The iPhone 6 was possibly the worst thing that could have happened to Samsung. It took the Galaxy S range's unique selling point and matched it. Then, in a passable attempt at an own goal, Samsung the other two big advantages of its flagship out from the S6 - removable batteries and expansion card slots.
 
Now I can understand why some people argue that a removable battery is not a requirement and I'm sure that Samsung themselves were aware of how many battery charging kits it sold. The truth is that removing that capability from the S6 meant it was less of a phone than the Galaxy S5. Perhaps my favourite thing about the S5 was that I never plugged it in at any time. The spare battery was always charged up and ready to be dropped into the phone at a moments notice.
 
Its also true that this isn't the way that most people think of the replaceable battery. Users are considering the ease of replacement when the battery loses its ability to hold a charge. If you've bought a phone on a two year contract its entirely possible that you'll be suffering from this halfway through your contract. Buying a cheap replacement battery is an easy salve for this problem.
 
I've yet to heard a valid argument against the memory expansion slot though.
 
Having now replicated the change across its whole flagship range (S6, S6 Edge, Edge+, Note 5) Samsung has nowhere left to hide.

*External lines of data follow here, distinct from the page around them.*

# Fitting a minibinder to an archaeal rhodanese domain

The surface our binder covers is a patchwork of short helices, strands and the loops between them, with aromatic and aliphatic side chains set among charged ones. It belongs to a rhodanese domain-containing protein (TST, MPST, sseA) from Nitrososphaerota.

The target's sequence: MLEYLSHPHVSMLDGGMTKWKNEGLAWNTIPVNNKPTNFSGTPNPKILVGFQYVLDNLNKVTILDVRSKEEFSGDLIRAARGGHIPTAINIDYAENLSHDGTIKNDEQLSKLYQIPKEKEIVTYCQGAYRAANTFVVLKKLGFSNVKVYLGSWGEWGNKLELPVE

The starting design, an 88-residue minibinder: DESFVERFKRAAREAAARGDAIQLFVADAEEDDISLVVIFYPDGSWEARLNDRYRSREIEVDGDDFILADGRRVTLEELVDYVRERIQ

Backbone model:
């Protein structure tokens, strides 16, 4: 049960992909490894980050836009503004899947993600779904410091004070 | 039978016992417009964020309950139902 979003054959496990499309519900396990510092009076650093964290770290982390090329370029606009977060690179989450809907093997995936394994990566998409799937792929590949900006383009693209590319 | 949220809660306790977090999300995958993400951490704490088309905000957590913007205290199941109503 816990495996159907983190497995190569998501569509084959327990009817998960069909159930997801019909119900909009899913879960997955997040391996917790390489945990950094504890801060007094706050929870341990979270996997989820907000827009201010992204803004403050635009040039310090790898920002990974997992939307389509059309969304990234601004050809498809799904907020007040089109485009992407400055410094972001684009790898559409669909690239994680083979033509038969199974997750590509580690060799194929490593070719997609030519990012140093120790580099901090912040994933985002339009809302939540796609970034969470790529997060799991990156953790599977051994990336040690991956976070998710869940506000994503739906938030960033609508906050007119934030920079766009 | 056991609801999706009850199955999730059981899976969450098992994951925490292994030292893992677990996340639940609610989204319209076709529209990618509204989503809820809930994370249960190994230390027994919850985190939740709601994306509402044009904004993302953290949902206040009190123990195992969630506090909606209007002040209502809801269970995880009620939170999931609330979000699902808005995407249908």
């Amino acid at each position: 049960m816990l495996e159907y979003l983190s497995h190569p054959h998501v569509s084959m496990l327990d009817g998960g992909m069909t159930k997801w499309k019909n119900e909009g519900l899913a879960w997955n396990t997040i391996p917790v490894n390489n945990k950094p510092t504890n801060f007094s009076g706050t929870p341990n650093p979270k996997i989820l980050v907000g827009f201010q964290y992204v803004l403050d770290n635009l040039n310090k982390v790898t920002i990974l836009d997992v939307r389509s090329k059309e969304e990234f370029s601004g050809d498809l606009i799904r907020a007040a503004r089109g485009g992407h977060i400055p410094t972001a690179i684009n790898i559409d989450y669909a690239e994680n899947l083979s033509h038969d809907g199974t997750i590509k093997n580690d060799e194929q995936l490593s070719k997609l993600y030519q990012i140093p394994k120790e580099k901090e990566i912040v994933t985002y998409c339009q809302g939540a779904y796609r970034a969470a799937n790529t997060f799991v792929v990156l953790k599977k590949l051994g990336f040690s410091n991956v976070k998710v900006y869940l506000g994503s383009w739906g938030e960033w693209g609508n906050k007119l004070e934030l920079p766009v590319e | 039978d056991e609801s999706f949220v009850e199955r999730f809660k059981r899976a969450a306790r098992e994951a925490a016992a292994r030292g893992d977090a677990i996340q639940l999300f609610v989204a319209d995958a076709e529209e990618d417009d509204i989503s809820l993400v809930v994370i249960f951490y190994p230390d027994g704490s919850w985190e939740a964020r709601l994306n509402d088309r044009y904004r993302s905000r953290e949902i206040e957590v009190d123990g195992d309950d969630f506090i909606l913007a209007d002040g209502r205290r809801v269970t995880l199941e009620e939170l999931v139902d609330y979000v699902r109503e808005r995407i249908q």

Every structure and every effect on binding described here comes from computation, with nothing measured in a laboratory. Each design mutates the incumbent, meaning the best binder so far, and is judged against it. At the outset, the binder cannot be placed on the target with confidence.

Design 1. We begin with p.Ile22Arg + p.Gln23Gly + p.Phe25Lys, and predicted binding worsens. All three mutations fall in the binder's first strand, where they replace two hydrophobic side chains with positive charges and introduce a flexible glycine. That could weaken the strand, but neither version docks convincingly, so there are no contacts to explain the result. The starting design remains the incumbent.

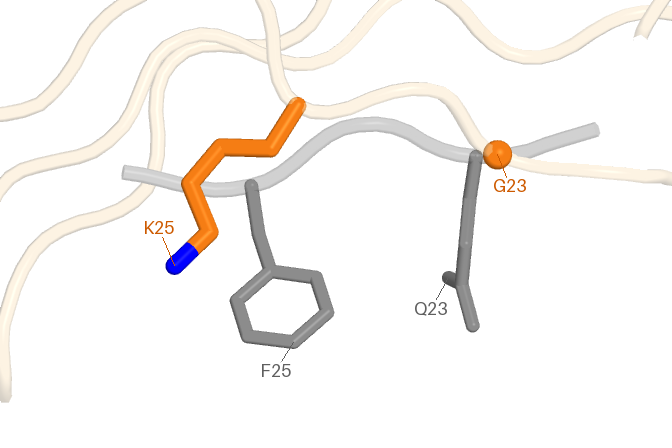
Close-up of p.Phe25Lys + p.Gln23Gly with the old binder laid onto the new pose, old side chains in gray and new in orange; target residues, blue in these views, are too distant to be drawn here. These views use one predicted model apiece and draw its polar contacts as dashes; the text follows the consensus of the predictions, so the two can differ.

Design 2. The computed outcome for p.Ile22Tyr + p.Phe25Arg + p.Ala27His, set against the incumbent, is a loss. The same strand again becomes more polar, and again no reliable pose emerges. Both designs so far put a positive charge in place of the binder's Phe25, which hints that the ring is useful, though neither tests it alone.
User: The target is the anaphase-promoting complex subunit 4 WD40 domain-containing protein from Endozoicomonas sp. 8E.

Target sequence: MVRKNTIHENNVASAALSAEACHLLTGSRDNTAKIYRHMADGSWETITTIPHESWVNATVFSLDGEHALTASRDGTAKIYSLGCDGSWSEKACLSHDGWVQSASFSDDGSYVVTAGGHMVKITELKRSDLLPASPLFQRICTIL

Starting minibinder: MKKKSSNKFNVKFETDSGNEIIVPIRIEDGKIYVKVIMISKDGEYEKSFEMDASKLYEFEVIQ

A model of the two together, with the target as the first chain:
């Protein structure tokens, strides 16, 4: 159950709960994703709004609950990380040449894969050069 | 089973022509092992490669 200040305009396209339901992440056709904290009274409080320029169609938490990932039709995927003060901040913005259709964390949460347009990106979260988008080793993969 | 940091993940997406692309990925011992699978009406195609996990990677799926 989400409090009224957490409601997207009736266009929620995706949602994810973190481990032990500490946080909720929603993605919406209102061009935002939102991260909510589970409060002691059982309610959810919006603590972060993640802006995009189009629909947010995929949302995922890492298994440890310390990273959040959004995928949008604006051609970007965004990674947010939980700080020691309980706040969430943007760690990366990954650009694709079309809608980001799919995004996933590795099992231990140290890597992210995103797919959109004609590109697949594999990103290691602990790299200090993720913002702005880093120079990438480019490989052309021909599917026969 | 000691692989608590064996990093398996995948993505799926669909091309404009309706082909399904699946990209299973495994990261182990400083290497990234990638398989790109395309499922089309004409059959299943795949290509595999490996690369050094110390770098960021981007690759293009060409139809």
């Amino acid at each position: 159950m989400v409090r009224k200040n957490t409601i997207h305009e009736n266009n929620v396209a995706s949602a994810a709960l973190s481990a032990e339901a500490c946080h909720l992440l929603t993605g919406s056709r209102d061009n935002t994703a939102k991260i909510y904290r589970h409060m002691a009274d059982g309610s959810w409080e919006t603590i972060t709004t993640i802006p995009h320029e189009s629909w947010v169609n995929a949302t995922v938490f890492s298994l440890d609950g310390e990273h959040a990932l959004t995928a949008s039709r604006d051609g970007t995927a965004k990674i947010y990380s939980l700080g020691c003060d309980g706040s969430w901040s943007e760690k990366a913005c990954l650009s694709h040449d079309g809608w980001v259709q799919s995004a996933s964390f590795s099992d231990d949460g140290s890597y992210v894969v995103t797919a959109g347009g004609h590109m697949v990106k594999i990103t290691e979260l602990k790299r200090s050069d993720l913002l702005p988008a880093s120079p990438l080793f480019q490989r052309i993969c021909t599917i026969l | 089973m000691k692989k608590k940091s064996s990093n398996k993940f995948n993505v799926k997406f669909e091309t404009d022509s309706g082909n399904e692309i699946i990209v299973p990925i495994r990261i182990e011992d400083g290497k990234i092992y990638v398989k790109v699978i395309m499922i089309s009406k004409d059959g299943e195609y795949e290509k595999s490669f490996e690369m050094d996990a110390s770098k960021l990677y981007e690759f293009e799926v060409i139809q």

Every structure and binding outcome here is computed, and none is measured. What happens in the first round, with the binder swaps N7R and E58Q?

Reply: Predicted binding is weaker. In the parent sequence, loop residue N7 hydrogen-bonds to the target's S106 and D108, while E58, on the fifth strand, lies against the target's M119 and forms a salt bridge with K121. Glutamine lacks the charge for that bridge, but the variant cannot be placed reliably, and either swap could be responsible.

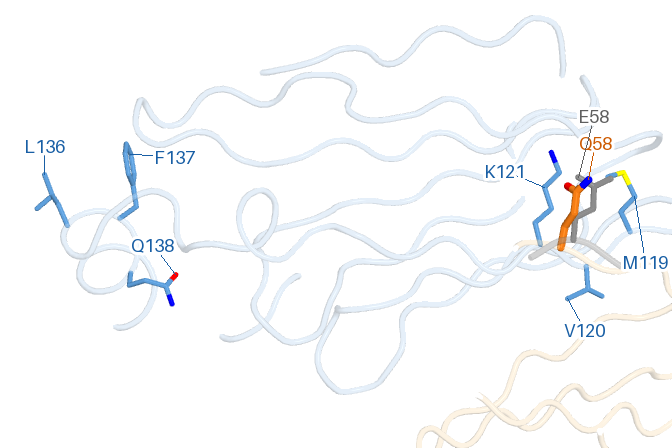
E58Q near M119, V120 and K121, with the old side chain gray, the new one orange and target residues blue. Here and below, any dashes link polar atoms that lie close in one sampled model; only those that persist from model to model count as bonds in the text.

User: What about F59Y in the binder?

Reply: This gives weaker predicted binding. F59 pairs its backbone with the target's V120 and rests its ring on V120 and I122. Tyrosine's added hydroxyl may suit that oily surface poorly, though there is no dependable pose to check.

If its new device range can't reverse its recent poor performance (and I see no reasons why it should) and Apple continues to take bites out of its rivals market share, it may be time for Samsung to accept the reality that it doesn't understand its customers or the premium market quite as well as it thinks.
 
For me if I was looking to buy a high end Samsung phone right now I'd look no further than the Galaxy S5 / Note 4, depending on how big you want it. If many more people feel the same then Samsung's next set of results could end up being a bit of a bloodbath.